The petitioner and appellee contends that signatures of the three witnesses
on the left-hand margin conform substantially to the law and may be
deemed as their signatures to the attestation clause. This is untenable,
because said signatures are in compliance with the legal mandate that the
will be signed on the left-hand margin of all its pages. If an attestation
clause not signed by the three witnesses at the bottom thereof, be admitted
as sufficient, it would be easy to add such clause to a will on a subsequent
occasion and in the absence of the testator and any or all of the witnesses.

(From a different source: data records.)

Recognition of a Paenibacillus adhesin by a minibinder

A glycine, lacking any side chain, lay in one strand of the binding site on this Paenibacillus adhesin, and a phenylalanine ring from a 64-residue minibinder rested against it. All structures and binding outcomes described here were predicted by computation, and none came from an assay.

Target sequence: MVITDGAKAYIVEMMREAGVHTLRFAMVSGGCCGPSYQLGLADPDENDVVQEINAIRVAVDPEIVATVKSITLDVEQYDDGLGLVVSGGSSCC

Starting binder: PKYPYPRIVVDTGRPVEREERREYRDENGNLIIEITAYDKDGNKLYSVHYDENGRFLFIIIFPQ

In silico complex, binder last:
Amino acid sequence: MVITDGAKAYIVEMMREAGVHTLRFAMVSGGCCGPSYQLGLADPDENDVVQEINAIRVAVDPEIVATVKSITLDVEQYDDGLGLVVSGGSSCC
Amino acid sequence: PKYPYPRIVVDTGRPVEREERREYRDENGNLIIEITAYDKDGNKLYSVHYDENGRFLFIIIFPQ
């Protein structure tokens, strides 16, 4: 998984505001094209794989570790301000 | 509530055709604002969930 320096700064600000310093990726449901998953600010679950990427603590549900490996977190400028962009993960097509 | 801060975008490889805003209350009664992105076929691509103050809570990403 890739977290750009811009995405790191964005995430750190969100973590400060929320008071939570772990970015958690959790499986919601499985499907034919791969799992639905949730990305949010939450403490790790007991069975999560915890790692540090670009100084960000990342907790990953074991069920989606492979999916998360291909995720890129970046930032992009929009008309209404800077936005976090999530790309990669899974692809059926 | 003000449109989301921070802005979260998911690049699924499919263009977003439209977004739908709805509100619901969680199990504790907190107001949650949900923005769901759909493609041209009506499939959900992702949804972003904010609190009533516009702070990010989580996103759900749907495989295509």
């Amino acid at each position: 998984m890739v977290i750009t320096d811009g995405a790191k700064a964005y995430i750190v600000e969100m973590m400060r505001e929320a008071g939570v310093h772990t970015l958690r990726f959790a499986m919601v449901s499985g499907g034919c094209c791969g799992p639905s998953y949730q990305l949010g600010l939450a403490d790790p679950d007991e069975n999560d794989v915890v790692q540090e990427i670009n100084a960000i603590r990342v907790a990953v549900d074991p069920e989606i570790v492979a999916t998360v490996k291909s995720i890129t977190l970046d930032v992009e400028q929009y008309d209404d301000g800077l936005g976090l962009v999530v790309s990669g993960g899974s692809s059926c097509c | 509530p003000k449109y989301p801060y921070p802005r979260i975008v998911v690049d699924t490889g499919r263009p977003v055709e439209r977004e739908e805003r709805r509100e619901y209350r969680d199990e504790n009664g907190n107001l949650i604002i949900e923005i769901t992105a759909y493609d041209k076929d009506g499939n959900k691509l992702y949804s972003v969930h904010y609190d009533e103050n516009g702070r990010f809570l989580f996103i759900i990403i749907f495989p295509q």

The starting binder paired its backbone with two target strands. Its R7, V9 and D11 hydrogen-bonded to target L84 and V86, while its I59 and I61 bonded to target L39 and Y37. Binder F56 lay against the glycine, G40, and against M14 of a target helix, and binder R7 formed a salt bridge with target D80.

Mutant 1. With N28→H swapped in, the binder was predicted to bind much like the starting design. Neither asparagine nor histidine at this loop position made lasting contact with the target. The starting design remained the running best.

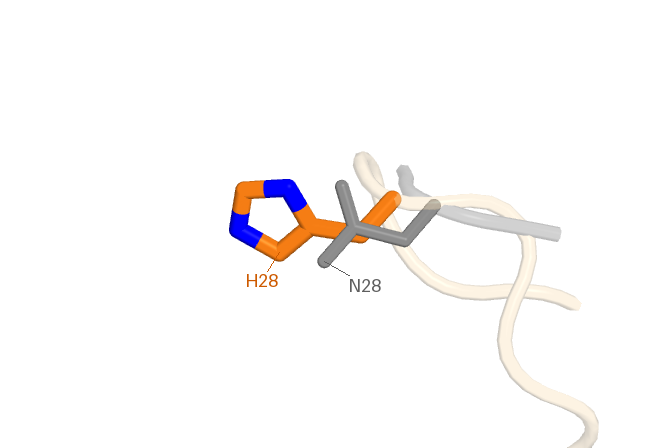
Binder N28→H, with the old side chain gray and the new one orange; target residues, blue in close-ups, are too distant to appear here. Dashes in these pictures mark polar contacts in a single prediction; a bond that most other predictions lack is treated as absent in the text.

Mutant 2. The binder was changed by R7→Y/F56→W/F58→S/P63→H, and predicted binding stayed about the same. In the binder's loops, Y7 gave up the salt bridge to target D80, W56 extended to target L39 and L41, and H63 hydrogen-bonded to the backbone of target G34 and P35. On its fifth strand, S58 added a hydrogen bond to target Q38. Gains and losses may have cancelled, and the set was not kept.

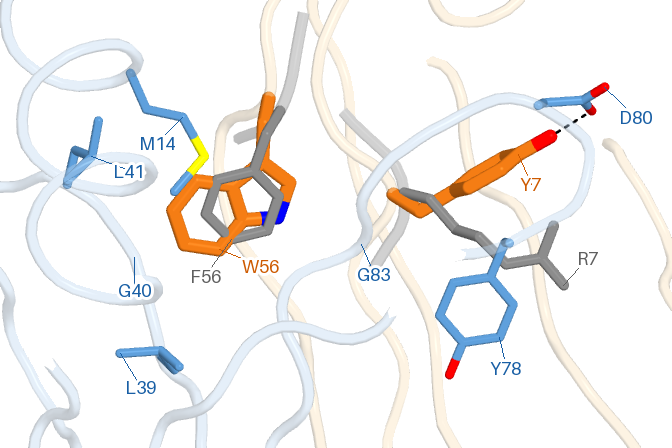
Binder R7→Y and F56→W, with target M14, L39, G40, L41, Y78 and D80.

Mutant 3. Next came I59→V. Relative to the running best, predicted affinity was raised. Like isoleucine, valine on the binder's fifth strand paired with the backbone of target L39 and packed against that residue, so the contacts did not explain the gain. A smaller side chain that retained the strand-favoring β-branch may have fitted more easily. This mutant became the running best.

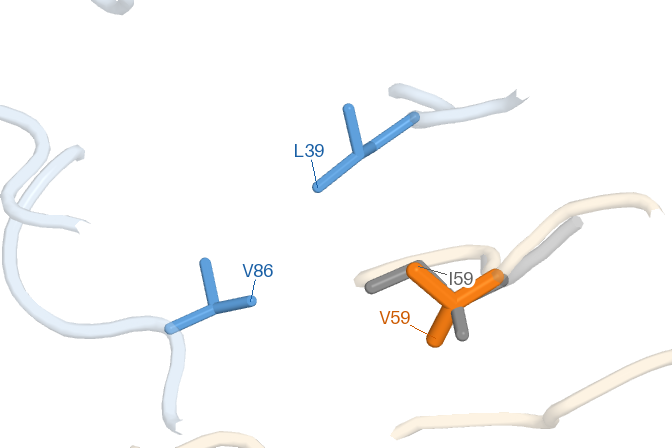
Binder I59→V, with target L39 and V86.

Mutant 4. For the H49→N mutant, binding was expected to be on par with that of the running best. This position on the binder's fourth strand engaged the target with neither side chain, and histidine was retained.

Wherefore, the appealed decision is reversed and the probate of the will in
question denied. So ordered with costs against the petitioner and appellee.
DISSENTING
The following observation made by this court in the Abangan case is very
fitting:
We should not also overlook the liberal trend of the New Civil Code in the
matter of interpretation of wills, the purpose of which, in case of doubt, is
to give such interpretation that would have the effect of preventing
intestacy (articles 788 and 791, New Civil Code).
DISSENTING
TUASON, J.,
I concur in Mr. Justice Bautista's dissenting opinion and may add that the
majority decision erroneously sets down as a fact that the attestation clause
was not signed, when the witnesses signatures appear on the left margin
and the real and only question is whether such signatures are legally
sufficient.
The only answer, in our humble opinion, is yes. The law on wills does not
provide that the attesting witness should sign the clause at the bottom. In
the absence of such provision, there is no reason why signatures on the
margin are not good. A letter is not any the less the writer's simply because
it was signed, not at the conventional place but on the side or on top.